Сергей Николаевич: Последний вопрос связан, конечно же, с «Дон Жуаном». Он заявлен в программе, он заявлен в афише этого сезона. Я так понимаю, это первый «Дон Жуан» в вашей жизни?

Туган Сохиев: Нет.

Сергей Николаевич: Были?

Туган Сохиев: Было два уже.

Сергей Николаевич: Было два? То есть это третий уже «Дон Жуан»?

Туган Сохиев: Это уже третий, да.

Сергей Николаевич: И каждый подступ к этой музыке – это, наверное, все-таки какое-то событие в жизни дирижера?

Туган Сохиев: Событие и ощущение, что каждый раз эта бездна становится…

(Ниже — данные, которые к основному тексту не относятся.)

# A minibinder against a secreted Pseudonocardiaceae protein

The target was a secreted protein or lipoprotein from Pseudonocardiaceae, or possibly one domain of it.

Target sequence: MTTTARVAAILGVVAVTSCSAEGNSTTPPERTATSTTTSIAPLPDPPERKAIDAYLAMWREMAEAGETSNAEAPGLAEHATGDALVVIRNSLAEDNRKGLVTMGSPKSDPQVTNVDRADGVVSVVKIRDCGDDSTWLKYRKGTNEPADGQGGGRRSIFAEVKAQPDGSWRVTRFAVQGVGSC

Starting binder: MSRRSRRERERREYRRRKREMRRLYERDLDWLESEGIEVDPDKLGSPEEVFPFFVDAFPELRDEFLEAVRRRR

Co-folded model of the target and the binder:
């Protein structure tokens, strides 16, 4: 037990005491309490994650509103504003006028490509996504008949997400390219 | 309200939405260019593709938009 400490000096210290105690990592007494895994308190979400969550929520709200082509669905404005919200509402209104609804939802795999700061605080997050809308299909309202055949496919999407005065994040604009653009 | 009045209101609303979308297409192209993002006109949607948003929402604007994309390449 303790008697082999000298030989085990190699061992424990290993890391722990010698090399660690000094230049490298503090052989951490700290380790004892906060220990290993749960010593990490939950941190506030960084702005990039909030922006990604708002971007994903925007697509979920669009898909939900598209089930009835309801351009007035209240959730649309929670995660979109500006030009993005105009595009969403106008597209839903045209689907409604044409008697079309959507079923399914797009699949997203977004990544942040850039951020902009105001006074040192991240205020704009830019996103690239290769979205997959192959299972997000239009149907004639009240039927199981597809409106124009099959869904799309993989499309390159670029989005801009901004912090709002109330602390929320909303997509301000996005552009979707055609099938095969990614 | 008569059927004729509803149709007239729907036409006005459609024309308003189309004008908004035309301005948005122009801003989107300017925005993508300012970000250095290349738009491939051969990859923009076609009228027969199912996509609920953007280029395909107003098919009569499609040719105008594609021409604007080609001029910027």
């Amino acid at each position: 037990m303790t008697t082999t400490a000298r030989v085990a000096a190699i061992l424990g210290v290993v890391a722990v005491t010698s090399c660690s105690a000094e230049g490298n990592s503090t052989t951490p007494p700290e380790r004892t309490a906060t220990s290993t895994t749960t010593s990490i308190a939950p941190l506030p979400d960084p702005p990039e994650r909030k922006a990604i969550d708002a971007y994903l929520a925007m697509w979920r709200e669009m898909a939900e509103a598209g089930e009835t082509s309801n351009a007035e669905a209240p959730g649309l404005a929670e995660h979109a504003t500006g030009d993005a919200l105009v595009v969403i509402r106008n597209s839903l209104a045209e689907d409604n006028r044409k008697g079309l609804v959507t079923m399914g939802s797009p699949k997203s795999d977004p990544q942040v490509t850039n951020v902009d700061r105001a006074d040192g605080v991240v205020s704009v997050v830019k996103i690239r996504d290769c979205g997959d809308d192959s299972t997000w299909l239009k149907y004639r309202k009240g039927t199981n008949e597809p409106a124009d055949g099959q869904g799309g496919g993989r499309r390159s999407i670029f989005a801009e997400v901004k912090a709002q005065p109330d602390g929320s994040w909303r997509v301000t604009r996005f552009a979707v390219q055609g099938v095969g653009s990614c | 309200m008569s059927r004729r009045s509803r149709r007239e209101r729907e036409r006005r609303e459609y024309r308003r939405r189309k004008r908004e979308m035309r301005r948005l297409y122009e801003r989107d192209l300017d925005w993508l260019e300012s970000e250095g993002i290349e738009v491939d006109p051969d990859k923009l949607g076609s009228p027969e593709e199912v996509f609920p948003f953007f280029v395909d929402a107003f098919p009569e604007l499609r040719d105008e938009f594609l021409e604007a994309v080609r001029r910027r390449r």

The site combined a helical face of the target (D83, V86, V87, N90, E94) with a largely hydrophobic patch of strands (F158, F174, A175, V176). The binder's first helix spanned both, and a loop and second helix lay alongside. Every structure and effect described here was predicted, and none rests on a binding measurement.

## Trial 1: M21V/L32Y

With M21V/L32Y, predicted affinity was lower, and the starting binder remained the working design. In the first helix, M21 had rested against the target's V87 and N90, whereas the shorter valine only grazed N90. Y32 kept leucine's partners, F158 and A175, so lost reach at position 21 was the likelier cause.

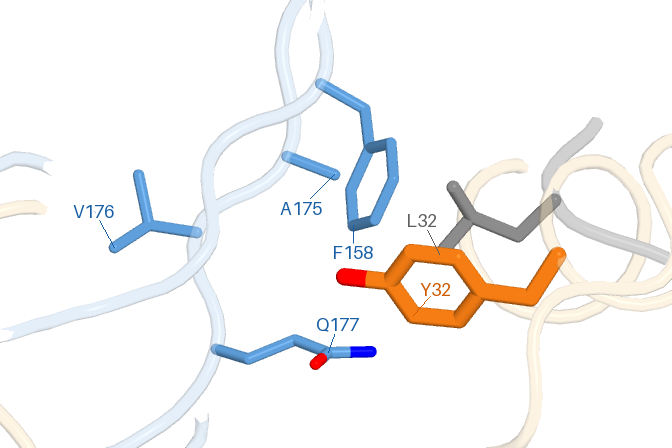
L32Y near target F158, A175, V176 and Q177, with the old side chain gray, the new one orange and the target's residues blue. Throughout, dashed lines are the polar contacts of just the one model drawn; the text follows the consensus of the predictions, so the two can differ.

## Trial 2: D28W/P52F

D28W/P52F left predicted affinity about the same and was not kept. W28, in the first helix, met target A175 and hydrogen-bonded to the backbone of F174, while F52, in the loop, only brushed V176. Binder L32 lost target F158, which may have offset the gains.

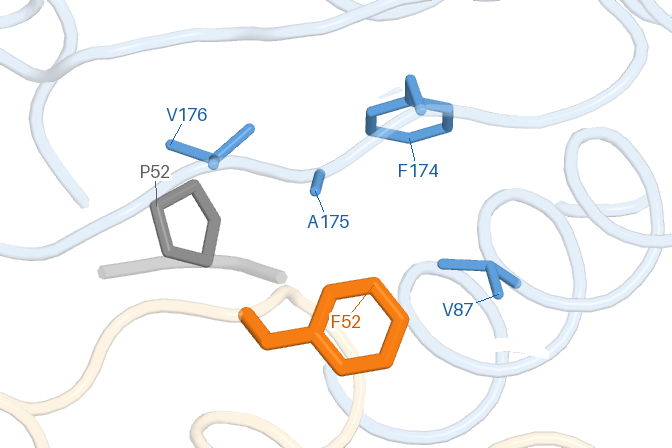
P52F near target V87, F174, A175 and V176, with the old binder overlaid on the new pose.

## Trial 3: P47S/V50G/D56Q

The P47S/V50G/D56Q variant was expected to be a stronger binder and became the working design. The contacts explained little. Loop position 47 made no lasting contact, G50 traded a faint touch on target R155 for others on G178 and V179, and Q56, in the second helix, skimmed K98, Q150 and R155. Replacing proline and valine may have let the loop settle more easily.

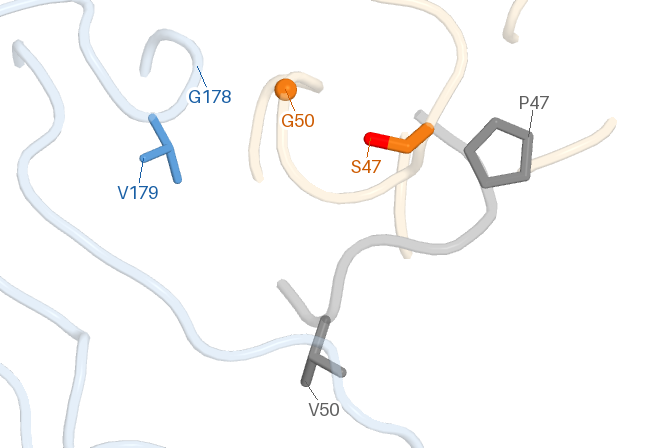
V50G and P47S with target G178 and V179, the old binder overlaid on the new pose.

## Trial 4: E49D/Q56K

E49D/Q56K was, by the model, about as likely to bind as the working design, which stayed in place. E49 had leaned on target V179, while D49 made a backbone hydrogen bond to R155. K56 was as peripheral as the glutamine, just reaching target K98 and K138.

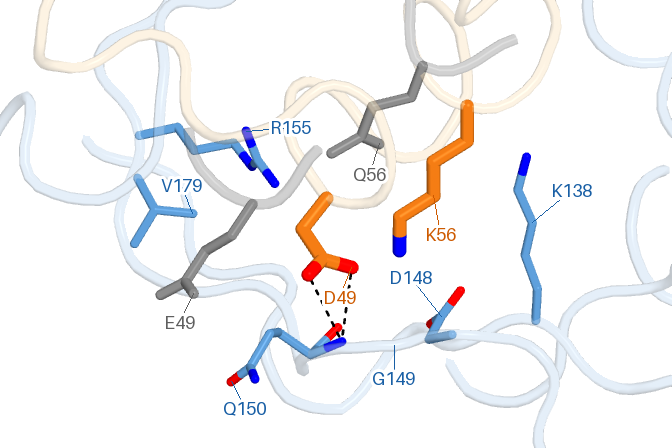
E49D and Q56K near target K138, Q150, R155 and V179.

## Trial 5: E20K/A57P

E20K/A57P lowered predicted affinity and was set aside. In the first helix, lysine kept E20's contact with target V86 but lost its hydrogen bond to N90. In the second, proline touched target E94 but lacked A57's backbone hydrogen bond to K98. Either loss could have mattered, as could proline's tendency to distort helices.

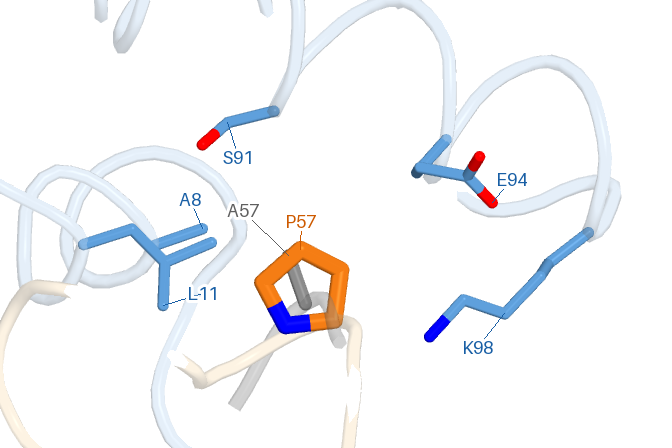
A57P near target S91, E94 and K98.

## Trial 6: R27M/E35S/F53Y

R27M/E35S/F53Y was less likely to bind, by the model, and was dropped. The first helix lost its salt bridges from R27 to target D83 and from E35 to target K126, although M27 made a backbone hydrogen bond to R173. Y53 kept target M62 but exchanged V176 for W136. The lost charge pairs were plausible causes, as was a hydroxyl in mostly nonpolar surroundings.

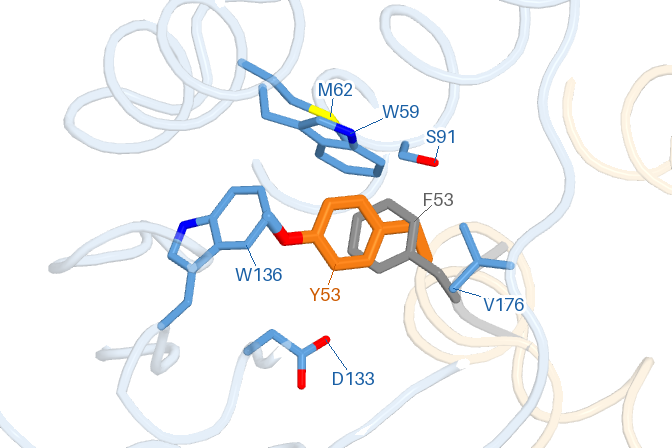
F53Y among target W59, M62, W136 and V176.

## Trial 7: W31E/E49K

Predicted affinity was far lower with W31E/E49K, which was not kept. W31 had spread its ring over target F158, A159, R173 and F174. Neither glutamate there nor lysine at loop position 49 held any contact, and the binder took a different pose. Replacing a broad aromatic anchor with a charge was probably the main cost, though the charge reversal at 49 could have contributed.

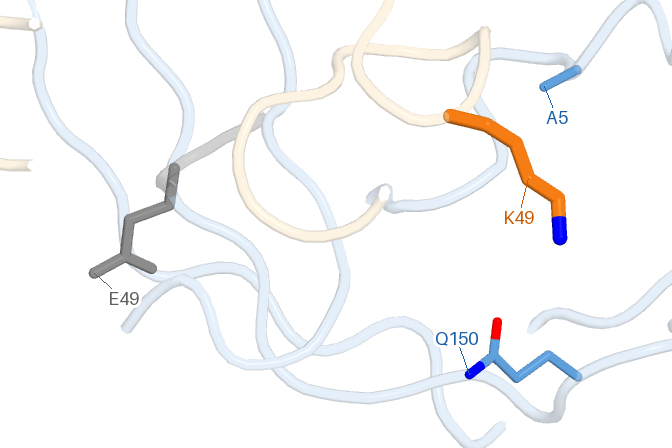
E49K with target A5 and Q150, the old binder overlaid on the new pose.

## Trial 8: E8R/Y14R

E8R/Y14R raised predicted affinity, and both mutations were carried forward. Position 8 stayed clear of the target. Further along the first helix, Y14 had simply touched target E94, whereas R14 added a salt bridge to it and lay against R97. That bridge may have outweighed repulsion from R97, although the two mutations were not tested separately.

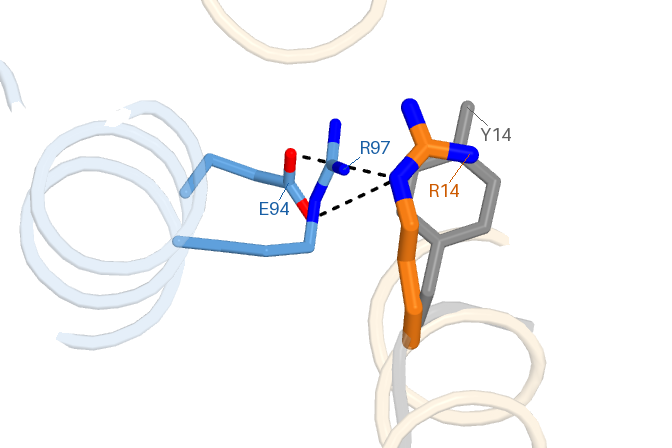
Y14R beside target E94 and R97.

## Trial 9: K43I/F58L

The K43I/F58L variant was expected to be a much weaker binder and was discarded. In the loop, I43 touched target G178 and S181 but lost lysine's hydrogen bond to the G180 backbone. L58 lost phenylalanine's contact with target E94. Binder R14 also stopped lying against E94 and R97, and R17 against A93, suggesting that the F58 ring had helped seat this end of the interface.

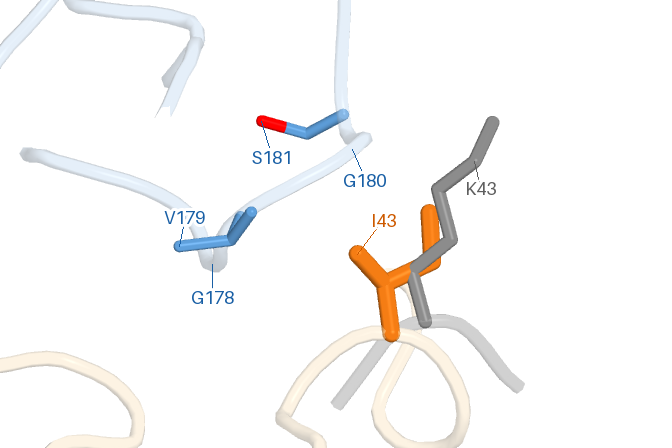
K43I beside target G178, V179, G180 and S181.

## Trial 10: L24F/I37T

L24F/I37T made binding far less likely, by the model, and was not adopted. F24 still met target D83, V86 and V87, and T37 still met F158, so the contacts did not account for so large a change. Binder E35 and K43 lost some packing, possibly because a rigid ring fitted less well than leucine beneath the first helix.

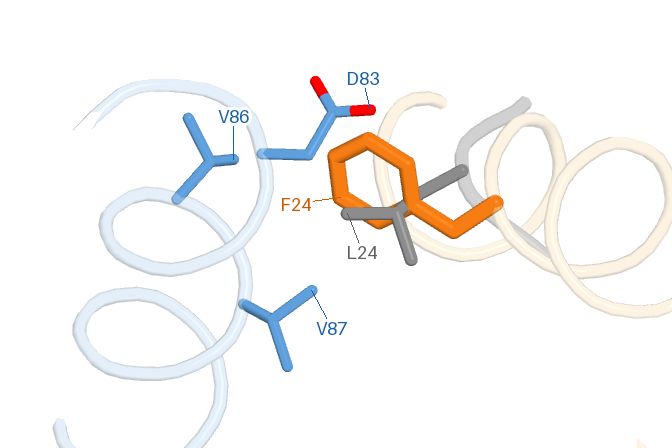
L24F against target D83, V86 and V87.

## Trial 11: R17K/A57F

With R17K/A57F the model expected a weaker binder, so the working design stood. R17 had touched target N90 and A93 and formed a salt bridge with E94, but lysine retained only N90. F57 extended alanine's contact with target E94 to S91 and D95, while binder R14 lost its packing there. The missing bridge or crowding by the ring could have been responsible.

Сергей Николаевич: Бездна? Ты смотришь в эту развернувшуюся бездну!

Туган Сохиев: И каждый раз как-то становится все страшнее, потому что, зная эту партитуру, зная эту музыку наизусть, каждую ноту, ты все равно находишь что-то новое, ты все равно находишь между строк какой-то двойной смысл все время. И ты думаешь: «Какой он был гениальный! – Моцарт. – Как ему удалось это повернуть так?» И ведь недаром у Петра Ильича Чайковского в конце его жизни всегда у него рядышком на столе была партитура «Дон Жуана».

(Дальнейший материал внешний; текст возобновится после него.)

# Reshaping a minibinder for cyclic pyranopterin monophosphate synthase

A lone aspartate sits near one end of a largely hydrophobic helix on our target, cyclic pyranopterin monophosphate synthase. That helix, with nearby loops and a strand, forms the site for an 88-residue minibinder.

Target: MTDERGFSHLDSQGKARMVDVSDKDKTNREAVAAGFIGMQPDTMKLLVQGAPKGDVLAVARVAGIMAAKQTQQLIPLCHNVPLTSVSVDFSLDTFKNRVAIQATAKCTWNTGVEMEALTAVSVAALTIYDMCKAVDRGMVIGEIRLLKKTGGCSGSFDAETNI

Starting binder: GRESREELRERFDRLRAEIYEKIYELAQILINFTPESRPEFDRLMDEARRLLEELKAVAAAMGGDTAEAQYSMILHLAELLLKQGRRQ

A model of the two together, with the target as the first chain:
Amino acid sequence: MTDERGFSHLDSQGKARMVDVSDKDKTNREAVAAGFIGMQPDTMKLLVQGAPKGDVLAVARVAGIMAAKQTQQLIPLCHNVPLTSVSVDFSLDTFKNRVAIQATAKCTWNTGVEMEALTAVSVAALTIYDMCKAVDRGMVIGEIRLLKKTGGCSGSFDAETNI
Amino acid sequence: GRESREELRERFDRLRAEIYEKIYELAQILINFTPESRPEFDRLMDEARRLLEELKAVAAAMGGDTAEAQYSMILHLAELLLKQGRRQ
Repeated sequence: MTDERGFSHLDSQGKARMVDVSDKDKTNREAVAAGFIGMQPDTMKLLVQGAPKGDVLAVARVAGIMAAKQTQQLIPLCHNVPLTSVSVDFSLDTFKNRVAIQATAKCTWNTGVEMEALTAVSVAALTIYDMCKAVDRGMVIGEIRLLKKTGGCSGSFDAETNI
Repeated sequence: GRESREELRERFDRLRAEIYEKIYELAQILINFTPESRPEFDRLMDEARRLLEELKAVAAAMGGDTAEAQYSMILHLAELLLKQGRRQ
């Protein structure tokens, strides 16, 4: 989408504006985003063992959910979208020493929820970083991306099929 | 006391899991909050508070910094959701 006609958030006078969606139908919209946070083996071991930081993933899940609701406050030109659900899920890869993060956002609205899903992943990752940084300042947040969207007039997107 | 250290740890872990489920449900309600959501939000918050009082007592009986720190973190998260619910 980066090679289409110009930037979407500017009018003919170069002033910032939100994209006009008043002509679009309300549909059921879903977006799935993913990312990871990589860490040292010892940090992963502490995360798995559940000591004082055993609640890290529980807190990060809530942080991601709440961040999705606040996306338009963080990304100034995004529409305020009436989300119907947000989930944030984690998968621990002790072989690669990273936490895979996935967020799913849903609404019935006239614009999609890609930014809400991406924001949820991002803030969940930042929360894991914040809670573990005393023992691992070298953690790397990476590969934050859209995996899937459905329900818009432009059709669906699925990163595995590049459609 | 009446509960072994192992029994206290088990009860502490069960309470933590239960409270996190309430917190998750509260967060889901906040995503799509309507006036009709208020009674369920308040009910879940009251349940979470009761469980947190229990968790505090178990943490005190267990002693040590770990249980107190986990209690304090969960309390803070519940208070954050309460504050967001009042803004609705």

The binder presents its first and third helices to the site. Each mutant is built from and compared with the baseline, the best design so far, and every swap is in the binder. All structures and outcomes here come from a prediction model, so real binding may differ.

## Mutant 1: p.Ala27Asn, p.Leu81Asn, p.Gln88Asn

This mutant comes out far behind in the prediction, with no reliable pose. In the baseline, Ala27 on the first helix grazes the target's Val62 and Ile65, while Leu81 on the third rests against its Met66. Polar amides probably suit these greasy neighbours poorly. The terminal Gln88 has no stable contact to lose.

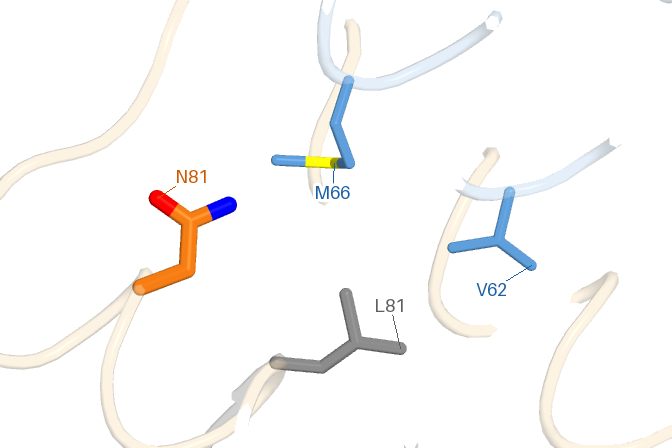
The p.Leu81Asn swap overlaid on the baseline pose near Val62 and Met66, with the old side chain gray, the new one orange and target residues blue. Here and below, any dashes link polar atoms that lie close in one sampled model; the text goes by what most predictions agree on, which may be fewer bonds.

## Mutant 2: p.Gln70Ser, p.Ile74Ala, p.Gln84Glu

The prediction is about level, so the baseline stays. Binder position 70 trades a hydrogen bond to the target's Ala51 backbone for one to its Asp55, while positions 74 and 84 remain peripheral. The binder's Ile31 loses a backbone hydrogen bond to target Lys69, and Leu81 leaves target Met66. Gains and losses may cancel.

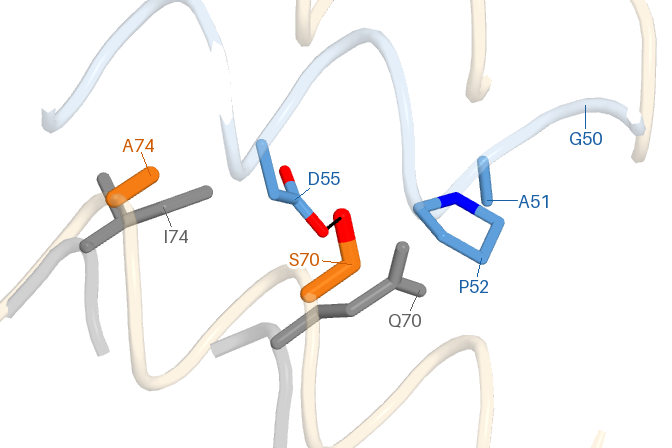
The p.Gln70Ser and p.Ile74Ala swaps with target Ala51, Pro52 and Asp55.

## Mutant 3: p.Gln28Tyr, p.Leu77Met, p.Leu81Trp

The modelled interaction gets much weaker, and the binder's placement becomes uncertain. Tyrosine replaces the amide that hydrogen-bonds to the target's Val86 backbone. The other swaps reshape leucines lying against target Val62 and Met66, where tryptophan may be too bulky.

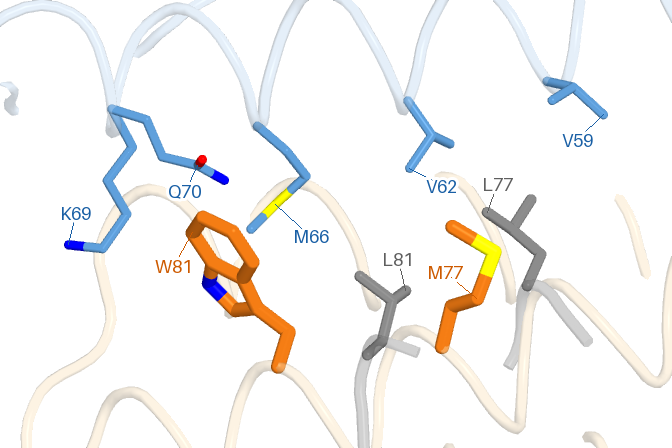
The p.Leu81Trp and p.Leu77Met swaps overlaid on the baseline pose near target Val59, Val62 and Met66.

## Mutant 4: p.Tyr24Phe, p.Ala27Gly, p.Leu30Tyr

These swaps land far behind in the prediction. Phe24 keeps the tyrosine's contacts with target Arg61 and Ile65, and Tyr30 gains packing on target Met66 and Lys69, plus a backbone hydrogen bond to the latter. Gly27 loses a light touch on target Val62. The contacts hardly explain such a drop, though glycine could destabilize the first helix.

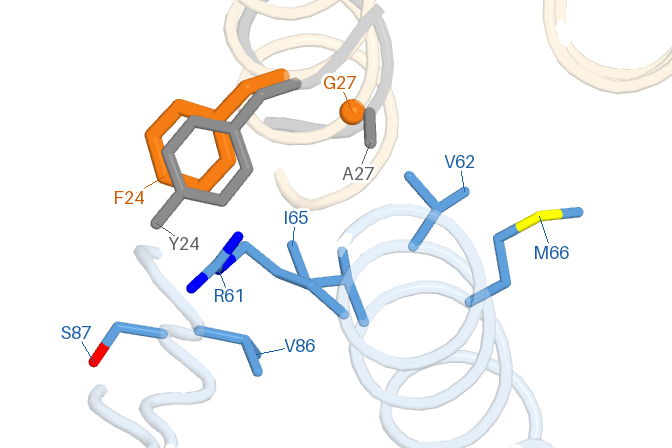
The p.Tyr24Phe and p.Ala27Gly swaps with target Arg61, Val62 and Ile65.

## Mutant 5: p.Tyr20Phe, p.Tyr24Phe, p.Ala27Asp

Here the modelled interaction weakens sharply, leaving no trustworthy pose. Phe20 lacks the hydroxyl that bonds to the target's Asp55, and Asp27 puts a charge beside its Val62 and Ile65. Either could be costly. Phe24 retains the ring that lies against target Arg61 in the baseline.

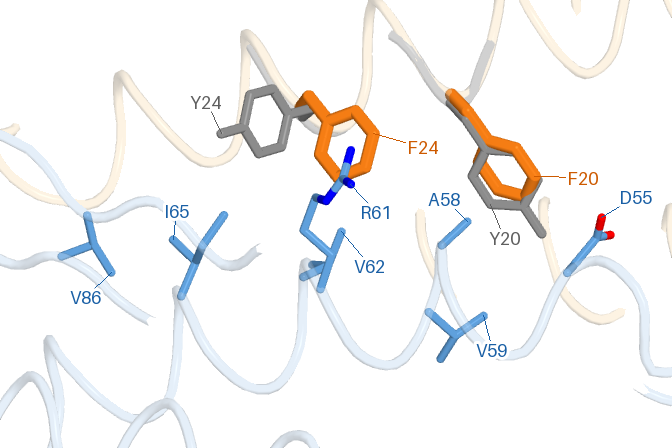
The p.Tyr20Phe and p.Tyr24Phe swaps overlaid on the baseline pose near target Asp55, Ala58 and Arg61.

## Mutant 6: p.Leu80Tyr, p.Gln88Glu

Сергей Николаевич: То есть это воплощение чистой музыки?

Туган Сохиев: Да, это какая-то… И мне кажется, что в этом есть еще непонятность какая-то, даже для меня. Я надеюсь, что я еще не все понял в этой опере. Буду продолжать искать. И мы все попытаемся к нашей постановке в июне приблизиться к гению Моцарта и рассказать эту историю по сути – очень простую, очень живую и очень по-человечески понятную, но написанную гениальным композитором.

Сергей Николаевич: Спасибо большое, Туган Таймуразович.

Туган Сохиев: Спасибо и вам.

Сергей Николаевич: Удачи вам в этом сезоне и всегда!

Туган Сохиев: Спасибо, спасибо вам.

Сергей Николаевич: Это был Туган Сохиев, главный дирижер Большого театра. А героиней следующего театрального выпуска «Культурного обмена» будет самая юная прима-балерина Большого театра Ольга Смирнова.

Ну а я, Сергей Николаевич, прощаюсь с вами. Всего доброго, до свидания!